Republican Rep. Clay Higgins of Louisiana offered up a mealy-mouthed nonapology on Thursday for posting a deeply racist diatribe against Haitian people on his social media account.
Reporters followed him to an elevator at the Capitol, where one of them asked Higgins whether or not he “believed those things” he wrote about Haitians in a Wednesday post on X. “Those things” included claiming that Haitian people participate in “eating pets,” practice “vudu,” and come from the “nastiest country in the western hemisphere” before demanding that “All these thugs better get their mind right and their ass out of our country before January 20th.”
Higgins claimed he was talking about “Haitian gangs” before saying he listened to the concerns of one congressional “colleague from Florida” and having “prayed about it, but just a few seconds,” he then took the post down.
“And I hadn’t even seen it,” Higgins added. “At that point I hadn’t even seen the post. I have still not seen it. Never saw it when it was up, never saw it since it’s been down. I don’t even have Twitter on my phone, ya understand.”
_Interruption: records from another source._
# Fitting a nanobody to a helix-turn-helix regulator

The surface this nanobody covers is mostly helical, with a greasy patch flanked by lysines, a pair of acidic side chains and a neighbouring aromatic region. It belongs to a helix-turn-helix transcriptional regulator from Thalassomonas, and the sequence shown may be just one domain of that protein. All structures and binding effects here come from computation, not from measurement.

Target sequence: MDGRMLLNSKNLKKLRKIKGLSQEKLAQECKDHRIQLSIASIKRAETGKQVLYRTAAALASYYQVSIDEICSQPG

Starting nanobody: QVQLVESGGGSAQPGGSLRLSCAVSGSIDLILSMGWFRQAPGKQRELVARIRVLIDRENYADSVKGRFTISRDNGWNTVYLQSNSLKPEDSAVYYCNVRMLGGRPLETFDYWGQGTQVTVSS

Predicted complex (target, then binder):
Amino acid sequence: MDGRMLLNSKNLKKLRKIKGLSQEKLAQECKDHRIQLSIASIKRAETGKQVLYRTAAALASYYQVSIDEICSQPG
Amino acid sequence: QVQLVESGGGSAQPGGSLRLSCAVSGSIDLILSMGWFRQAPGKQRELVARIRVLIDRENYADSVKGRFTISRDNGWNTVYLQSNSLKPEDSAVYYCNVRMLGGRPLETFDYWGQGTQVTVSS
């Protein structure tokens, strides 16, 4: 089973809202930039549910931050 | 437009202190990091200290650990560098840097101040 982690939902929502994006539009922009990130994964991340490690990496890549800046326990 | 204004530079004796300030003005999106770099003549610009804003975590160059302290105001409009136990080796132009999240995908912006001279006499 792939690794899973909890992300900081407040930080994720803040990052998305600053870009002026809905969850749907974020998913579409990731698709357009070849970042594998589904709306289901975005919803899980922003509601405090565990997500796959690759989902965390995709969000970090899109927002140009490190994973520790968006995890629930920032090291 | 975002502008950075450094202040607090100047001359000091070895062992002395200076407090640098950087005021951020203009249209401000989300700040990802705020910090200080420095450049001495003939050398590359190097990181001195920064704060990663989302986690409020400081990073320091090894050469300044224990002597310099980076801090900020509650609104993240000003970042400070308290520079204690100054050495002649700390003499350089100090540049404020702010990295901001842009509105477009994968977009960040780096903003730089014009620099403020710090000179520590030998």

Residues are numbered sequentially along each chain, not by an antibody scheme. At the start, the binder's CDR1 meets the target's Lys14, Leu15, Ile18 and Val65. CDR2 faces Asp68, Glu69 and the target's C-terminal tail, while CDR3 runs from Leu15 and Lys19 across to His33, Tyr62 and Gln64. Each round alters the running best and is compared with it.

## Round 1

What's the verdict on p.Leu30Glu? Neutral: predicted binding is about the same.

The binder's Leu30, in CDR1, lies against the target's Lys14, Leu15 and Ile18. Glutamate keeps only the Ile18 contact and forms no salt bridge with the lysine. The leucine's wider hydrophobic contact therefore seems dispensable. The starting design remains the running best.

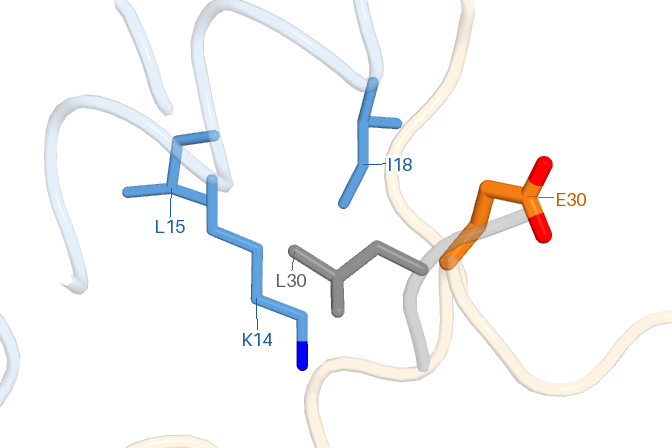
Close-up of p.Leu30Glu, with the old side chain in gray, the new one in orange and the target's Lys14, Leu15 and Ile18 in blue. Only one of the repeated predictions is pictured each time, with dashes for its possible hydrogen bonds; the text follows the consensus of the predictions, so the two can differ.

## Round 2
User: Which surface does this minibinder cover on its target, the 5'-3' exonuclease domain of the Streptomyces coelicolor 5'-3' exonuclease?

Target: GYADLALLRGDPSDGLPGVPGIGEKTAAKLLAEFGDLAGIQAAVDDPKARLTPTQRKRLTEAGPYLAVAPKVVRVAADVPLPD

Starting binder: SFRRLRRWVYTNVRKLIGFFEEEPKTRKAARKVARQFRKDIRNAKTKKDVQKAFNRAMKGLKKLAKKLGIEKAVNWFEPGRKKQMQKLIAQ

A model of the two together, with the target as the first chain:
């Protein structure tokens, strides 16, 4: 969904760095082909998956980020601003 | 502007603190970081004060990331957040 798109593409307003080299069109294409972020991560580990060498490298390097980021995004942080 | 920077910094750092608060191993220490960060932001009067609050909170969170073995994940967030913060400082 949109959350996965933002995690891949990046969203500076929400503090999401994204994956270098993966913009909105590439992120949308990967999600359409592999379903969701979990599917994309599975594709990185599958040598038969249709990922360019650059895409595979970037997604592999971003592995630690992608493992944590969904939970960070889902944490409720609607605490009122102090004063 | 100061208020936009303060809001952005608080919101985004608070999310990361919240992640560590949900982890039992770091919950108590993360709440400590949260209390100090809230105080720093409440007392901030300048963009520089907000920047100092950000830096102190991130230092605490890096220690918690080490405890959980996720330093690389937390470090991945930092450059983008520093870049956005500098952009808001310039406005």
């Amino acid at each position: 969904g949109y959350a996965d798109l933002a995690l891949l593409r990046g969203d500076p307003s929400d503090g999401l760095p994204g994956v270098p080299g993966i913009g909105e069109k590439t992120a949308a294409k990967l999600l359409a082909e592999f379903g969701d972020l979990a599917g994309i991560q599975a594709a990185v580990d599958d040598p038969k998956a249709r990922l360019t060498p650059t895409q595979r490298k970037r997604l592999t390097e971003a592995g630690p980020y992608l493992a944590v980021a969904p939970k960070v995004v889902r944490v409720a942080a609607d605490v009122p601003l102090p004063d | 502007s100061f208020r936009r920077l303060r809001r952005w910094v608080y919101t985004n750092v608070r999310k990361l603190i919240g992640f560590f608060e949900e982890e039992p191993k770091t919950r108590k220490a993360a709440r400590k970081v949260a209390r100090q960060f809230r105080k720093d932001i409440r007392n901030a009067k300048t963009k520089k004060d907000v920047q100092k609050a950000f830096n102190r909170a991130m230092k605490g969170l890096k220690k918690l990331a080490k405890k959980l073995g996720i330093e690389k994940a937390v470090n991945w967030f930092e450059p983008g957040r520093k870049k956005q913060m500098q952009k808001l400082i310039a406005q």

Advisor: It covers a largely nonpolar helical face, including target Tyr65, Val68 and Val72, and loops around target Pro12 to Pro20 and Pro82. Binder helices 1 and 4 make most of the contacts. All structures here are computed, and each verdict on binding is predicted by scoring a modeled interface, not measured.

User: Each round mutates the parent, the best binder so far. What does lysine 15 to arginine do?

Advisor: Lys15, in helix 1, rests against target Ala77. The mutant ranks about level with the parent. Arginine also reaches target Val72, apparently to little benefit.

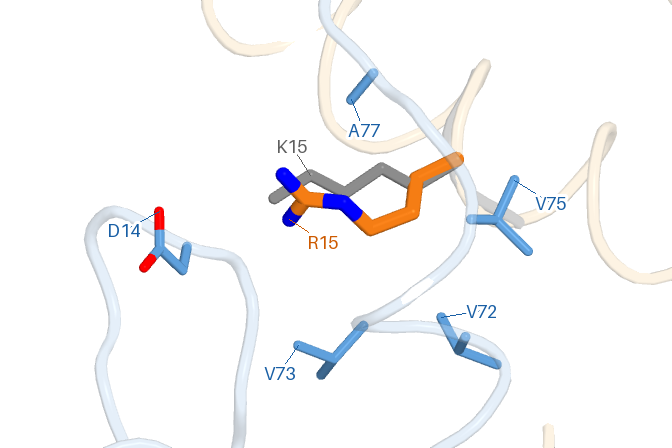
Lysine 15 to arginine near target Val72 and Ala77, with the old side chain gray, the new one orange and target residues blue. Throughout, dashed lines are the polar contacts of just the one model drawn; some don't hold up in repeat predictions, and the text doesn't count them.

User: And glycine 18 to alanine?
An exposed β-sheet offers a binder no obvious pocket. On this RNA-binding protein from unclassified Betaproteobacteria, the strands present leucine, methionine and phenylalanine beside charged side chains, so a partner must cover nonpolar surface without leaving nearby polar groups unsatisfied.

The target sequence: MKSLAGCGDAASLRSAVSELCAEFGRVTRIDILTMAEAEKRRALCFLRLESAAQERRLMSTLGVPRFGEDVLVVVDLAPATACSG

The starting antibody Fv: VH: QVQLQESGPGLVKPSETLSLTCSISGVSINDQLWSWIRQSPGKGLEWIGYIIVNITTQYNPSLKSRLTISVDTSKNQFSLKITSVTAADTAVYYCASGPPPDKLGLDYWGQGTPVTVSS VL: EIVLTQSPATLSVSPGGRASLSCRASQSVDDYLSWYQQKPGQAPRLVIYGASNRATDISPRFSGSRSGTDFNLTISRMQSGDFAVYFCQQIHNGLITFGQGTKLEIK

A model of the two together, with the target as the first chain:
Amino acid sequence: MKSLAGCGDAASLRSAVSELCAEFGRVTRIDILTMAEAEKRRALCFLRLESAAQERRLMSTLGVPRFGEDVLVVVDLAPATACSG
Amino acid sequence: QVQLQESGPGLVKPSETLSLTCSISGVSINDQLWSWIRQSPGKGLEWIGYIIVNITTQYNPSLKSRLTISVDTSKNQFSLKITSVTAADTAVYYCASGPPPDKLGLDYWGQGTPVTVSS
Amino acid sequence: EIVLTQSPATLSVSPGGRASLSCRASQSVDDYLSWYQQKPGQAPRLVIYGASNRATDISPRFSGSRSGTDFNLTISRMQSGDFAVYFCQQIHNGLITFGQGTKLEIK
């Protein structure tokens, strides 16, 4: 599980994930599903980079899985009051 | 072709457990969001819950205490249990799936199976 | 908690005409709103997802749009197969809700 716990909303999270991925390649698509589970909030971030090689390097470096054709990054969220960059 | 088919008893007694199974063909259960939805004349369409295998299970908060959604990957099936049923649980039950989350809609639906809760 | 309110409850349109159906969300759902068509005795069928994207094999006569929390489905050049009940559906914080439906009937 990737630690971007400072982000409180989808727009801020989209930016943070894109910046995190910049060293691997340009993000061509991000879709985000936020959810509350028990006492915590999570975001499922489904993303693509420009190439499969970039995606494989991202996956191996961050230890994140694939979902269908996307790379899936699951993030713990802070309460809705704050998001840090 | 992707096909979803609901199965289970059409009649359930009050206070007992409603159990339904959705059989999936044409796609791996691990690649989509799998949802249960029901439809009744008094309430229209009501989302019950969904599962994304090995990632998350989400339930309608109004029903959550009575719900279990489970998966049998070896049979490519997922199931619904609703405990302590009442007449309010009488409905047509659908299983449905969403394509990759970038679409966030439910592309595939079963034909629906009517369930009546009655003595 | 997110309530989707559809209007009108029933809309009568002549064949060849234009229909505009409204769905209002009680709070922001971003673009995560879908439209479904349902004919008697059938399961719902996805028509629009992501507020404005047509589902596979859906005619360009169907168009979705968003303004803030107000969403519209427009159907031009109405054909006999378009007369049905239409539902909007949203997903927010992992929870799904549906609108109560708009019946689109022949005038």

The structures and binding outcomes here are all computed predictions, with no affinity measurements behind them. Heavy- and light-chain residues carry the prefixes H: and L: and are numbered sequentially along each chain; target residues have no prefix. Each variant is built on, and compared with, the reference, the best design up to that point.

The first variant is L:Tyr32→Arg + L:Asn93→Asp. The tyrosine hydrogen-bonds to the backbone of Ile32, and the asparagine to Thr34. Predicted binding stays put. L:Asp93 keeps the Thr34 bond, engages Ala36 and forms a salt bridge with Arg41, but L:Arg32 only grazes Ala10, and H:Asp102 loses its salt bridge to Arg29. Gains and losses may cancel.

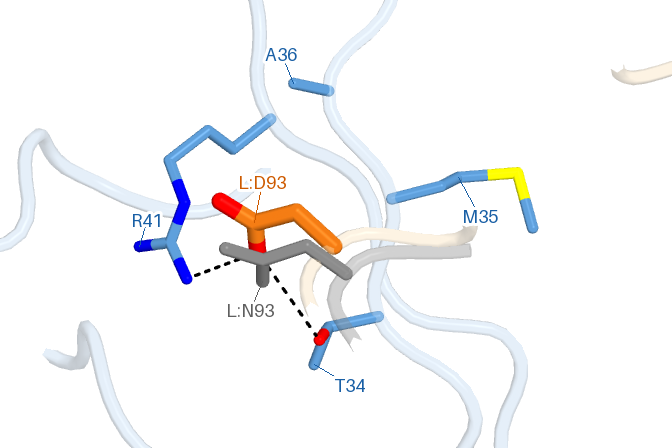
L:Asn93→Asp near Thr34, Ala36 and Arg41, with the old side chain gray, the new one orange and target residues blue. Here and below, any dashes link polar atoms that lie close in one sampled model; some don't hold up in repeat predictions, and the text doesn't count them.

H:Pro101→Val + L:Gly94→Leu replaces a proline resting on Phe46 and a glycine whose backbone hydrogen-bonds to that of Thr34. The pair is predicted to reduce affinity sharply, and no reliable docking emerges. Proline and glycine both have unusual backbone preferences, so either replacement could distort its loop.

This was a marked change from Higgins’ unapologetic Wednesday night statement to CNN.
"It’s all true,” he said. “I can put up another controversial post tomorrow if you want me to. I mean, we do have freedom of speech. I’ll say what I want. It’s not a big deal to me. It’s like something stuck to the bottom of my boot. Just scrape it off and move on with my life.”
Higgins’ bigoted post was prompted by the news that a Haitian community organization filed a lawsuit against Republican presidential nominee Donald Trump and his running mate JD Vance over their heinous lies that Haitian immigrants in Springfield, Ohio, were stealing and eating residents’ pets.
The post was deleted two hours after it was first published. Members of the Congressional Black Caucus took to the House floor and called for Higgins to be censured, while the GOP closed ranks around the notorious congressman.
House Speaker Mike Johnson, a fellow Louisianan, attempted to claim ignorance about the inflammatory tweet before a gaggle of reporters told him what Higgins had written.
"Ok, he was approached on the floor by colleagues who said that was offensive," Johnson responded. "He went to the back—I just talked to him about it—he said he went to the back and he prayed about it, and he regretted it, and he pulled the post down. That's what you want the gentleman to do. I'm sure he probably regrets the language he used. But you know, we move forward. We believe in redemption around here."
Johnson’s defense of Higgins is just one more example of the GOP’s lowered standards. In 2019, House Republicans punished Rep. Steve King by stripping him of his committee assignments for being too overtly racist. Rep. Marjorie Taylor Greene faced similar punishment in 2021 for spreading dangerous conspiracy theories. Behavior that establishment Republicans once considered unacceptable is now the Grand Old Party’s everyday brand.
Democrats led by Congressional Black Caucus Chair Steven Horsford are reportedly planning to force a vote on a resolution to censure Higgins when the House returns from recess following the November election.
"We have to explore, sadly, every action possible,” Horsford told reporters about Higgins’ tweet, “and this was one that we have available because it does violate the rules."